Provide the account URL, service user credentials, role, warehouse, and database/schema.
Klaritics validates the connection, introspects your schema, and you're querying.Sample query: 7-day signup-to-activation funnel
WITH step_1 AS (
SELECT user_id, event_time AS step_1_time
FROM analytics.events.tracks
WHERE event = 'signup'
AND event_time >= DATEADD('day', -30, CURRENT_TIMESTAMP)
),
step_2 AS (
SELECT s1.user_id,
MIN(t.event_time) AS step_2_time
FROM step_1 s1
JOIN analytics.events.tracks t
ON t.user_id = s1.user_id
AND t.event = 'activated'
AND t.event_time BETWEEN s1.step_1_time
AND DATEADD('day', 7, s1.step_1_time)
GROUP BY s1.user_id
)
SELECT
COUNT(DISTINCT s1.user_id) AS signed_up,
COUNT(DISTINCT s2.user_id) AS activated,
COUNT(DISTINCT s2.user_id)::FLOAT / NULLIF(COUNT(DISTINCT s1.user_id), 0) AS conversion_rate
FROM step_1 s1
LEFT JOIN step_2 s2 ON s1.user_id = s2.user_id;Security and compliance
- Klaritics requires `USAGE` on a database/schema and `SELECT` on the specific event tables. Nothing more.

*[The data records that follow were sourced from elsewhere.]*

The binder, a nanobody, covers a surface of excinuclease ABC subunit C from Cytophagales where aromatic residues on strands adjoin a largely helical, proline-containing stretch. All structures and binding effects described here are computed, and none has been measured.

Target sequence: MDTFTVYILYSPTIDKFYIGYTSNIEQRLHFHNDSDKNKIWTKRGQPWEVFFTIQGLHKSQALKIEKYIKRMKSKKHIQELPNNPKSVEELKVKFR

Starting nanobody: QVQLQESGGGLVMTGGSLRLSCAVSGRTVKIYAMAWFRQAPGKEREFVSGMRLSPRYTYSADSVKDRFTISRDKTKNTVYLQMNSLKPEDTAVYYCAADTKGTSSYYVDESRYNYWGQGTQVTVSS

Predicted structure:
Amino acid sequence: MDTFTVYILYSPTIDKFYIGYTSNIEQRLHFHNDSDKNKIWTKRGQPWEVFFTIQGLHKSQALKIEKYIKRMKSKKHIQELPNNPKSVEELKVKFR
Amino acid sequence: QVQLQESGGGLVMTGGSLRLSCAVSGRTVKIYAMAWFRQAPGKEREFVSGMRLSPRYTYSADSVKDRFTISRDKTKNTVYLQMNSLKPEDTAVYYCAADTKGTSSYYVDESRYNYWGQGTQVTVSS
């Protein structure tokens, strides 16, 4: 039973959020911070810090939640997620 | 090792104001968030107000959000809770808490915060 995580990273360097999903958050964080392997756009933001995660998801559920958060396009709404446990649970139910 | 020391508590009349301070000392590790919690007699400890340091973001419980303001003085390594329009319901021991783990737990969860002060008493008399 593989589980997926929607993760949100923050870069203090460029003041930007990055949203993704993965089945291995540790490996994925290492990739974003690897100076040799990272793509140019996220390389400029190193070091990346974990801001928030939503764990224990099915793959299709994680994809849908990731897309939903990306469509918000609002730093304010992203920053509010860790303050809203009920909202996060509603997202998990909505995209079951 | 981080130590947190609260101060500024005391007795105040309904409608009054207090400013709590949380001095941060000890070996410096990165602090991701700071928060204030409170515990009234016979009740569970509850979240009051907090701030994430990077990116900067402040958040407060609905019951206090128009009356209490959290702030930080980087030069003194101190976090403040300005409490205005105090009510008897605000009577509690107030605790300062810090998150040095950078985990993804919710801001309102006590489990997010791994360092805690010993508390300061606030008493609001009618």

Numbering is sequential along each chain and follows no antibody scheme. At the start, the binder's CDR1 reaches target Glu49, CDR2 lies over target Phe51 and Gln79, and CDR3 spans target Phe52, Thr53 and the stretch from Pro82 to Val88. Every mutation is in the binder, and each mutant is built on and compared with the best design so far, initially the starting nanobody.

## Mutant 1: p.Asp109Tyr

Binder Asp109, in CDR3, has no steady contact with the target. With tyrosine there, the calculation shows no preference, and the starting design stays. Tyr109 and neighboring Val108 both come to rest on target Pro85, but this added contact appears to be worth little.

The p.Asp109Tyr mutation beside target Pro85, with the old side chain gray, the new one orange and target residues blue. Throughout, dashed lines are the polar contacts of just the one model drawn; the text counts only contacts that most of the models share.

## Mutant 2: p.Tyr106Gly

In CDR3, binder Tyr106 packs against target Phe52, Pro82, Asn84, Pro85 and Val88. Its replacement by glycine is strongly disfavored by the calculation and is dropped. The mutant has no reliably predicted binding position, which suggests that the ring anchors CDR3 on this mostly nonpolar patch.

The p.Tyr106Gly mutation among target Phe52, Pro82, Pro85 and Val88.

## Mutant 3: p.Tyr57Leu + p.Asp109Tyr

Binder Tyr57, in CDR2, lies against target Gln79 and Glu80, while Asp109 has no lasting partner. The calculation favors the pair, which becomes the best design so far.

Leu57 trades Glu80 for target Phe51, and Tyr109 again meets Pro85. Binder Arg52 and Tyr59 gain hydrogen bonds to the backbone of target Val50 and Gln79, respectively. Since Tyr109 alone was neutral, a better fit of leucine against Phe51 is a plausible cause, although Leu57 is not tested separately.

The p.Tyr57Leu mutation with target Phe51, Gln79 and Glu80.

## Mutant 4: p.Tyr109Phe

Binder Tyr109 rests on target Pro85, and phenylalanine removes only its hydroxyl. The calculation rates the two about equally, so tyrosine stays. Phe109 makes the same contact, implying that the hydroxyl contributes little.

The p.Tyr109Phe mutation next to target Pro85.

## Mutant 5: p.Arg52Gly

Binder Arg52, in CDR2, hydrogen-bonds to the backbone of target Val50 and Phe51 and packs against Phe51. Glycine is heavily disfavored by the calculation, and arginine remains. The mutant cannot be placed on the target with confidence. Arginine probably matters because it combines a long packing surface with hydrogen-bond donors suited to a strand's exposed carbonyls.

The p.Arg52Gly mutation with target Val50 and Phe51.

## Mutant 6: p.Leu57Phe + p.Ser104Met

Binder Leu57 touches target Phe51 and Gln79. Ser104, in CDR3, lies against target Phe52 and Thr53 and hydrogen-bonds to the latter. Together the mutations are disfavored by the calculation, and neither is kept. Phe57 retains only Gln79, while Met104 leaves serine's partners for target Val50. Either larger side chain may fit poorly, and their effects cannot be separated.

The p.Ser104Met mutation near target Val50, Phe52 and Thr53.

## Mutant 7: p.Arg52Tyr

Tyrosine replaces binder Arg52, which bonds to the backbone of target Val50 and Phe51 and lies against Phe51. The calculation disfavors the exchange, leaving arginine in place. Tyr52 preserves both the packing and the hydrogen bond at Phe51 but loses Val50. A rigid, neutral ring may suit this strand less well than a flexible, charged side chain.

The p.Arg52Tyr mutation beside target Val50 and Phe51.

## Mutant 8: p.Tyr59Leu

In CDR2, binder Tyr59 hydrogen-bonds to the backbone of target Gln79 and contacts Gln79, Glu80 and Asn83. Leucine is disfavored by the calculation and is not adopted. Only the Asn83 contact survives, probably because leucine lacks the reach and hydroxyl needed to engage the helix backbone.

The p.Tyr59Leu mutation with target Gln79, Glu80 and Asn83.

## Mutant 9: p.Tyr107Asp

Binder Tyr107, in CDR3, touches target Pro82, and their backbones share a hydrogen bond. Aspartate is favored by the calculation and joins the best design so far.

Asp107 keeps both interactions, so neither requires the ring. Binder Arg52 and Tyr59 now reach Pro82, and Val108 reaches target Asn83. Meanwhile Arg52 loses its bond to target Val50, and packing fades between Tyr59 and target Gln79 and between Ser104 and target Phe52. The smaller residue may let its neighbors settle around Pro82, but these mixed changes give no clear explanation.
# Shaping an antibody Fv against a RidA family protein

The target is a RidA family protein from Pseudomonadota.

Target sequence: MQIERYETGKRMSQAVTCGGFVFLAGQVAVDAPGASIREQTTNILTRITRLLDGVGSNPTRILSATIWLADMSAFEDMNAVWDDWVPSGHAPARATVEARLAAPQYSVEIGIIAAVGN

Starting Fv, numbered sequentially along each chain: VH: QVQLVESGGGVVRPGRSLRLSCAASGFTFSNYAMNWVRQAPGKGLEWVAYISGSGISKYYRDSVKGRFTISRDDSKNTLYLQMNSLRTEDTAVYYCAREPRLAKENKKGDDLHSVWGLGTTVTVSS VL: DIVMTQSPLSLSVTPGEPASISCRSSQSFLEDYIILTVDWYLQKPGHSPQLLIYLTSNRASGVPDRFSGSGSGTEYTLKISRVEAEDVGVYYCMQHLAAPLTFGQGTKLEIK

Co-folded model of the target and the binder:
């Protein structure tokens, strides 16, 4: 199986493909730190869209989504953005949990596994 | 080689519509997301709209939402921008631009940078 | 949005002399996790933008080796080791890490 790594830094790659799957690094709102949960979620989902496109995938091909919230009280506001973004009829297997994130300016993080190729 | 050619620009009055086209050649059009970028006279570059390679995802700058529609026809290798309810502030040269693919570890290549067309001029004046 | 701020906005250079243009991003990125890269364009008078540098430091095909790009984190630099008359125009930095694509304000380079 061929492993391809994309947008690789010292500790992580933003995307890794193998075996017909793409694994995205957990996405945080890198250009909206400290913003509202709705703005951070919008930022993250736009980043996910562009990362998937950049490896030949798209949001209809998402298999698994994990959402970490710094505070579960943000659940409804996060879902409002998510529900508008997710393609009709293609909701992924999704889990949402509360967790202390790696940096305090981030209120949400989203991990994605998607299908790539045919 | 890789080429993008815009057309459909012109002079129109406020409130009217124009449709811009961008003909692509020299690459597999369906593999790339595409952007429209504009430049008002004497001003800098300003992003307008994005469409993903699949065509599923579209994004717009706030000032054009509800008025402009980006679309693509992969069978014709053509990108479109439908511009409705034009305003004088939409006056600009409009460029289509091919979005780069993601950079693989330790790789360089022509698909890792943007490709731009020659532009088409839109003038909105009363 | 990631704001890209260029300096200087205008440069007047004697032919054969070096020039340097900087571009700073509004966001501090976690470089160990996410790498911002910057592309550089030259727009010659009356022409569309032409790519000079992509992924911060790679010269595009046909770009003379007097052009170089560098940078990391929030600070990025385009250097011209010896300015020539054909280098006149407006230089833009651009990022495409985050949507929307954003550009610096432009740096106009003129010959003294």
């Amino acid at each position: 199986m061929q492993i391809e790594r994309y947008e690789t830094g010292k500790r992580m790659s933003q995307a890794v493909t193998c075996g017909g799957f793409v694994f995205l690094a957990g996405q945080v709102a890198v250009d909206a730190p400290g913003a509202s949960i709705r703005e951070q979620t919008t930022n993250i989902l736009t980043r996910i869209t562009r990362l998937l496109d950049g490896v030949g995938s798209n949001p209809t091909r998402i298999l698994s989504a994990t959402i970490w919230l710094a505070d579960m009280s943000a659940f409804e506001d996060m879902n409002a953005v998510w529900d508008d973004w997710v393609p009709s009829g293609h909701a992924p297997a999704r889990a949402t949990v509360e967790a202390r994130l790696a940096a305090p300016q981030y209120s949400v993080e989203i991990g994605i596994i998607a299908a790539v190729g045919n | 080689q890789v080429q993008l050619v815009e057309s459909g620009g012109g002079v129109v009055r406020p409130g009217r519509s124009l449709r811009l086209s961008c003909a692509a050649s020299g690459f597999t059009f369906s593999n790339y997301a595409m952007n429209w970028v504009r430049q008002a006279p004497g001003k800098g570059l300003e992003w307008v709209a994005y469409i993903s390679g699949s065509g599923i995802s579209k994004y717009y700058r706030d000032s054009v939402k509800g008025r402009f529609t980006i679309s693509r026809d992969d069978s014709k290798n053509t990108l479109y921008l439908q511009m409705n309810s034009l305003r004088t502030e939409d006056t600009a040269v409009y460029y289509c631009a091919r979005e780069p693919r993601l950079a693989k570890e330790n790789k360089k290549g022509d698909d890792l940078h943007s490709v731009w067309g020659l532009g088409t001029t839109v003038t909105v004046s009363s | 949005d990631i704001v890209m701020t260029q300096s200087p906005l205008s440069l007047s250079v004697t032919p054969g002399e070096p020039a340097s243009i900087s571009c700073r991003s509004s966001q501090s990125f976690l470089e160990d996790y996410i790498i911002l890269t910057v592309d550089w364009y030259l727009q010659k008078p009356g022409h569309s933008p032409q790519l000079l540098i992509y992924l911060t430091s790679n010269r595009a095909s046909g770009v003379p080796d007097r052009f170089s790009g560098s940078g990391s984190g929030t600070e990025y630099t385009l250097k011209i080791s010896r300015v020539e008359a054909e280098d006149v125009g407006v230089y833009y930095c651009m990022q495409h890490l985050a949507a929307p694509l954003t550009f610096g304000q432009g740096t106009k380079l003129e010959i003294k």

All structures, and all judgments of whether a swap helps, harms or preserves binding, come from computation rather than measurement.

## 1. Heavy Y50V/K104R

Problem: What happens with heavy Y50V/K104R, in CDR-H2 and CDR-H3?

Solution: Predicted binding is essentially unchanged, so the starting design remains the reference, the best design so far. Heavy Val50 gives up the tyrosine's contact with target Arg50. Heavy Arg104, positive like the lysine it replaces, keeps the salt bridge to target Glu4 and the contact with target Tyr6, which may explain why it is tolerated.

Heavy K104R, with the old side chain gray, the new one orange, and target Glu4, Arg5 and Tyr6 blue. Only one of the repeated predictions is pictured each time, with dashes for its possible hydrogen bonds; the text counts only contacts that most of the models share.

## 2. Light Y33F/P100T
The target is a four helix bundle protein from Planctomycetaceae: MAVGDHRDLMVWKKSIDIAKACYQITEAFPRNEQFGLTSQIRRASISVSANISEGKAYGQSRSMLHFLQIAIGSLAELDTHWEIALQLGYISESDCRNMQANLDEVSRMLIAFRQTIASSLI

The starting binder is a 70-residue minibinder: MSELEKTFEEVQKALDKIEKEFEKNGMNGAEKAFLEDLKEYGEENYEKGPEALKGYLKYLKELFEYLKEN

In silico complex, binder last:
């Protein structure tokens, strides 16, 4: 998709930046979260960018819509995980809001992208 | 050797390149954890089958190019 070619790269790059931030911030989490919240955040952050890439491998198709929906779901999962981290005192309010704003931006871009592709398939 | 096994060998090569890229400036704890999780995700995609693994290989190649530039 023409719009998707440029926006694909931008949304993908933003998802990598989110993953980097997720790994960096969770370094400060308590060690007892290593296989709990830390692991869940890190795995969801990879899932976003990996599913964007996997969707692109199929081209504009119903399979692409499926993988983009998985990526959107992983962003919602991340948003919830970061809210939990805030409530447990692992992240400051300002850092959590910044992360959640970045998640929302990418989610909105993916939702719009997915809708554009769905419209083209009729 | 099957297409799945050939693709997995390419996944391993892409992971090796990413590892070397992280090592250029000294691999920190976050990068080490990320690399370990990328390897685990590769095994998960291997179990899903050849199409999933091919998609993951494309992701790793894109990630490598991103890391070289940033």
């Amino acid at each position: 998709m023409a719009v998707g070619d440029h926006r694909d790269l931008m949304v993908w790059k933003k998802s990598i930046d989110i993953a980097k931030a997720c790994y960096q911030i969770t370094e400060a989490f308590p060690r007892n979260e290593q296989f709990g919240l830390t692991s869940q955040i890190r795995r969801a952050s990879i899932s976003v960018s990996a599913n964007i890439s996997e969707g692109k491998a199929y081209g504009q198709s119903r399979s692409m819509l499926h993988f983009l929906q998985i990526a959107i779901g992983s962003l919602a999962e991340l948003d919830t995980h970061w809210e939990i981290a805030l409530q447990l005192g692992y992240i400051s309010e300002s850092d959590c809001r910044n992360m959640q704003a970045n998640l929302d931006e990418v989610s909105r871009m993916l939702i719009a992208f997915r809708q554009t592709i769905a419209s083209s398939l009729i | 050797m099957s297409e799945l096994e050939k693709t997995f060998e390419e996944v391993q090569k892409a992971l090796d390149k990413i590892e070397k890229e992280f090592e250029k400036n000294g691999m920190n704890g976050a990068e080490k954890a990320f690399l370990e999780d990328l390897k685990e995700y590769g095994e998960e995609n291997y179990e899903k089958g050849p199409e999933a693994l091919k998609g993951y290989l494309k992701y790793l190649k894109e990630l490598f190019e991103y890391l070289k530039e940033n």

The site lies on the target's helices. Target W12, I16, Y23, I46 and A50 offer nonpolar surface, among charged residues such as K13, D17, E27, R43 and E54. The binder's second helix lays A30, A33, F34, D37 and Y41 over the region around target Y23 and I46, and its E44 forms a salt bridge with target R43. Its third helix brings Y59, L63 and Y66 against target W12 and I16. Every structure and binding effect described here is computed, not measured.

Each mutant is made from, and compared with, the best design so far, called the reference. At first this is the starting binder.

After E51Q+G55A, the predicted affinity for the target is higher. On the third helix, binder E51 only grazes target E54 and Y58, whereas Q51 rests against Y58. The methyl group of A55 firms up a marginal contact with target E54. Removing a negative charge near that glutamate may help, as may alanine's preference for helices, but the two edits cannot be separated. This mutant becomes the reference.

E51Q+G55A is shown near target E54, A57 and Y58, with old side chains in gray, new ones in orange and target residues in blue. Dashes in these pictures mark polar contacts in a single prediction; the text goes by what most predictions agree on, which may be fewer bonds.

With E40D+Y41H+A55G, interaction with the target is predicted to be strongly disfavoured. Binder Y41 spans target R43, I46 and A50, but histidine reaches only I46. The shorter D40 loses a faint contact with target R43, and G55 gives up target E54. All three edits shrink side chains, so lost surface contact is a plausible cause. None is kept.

- All connections use Snowflake's TLS 1.2+ encryption.
- Klaritics supports key-pair authentication and OAuth via Okta, Azure AD, Auth0 (recommended over username/password).
- Network policies: configure Snowflake to only accept Klaritics connections from your deployment's egress IP range.
- Because Klaritics is self-hosted, the connection happens entirely inside your network perimeter — events never leave your AWS/GCP/Azure account.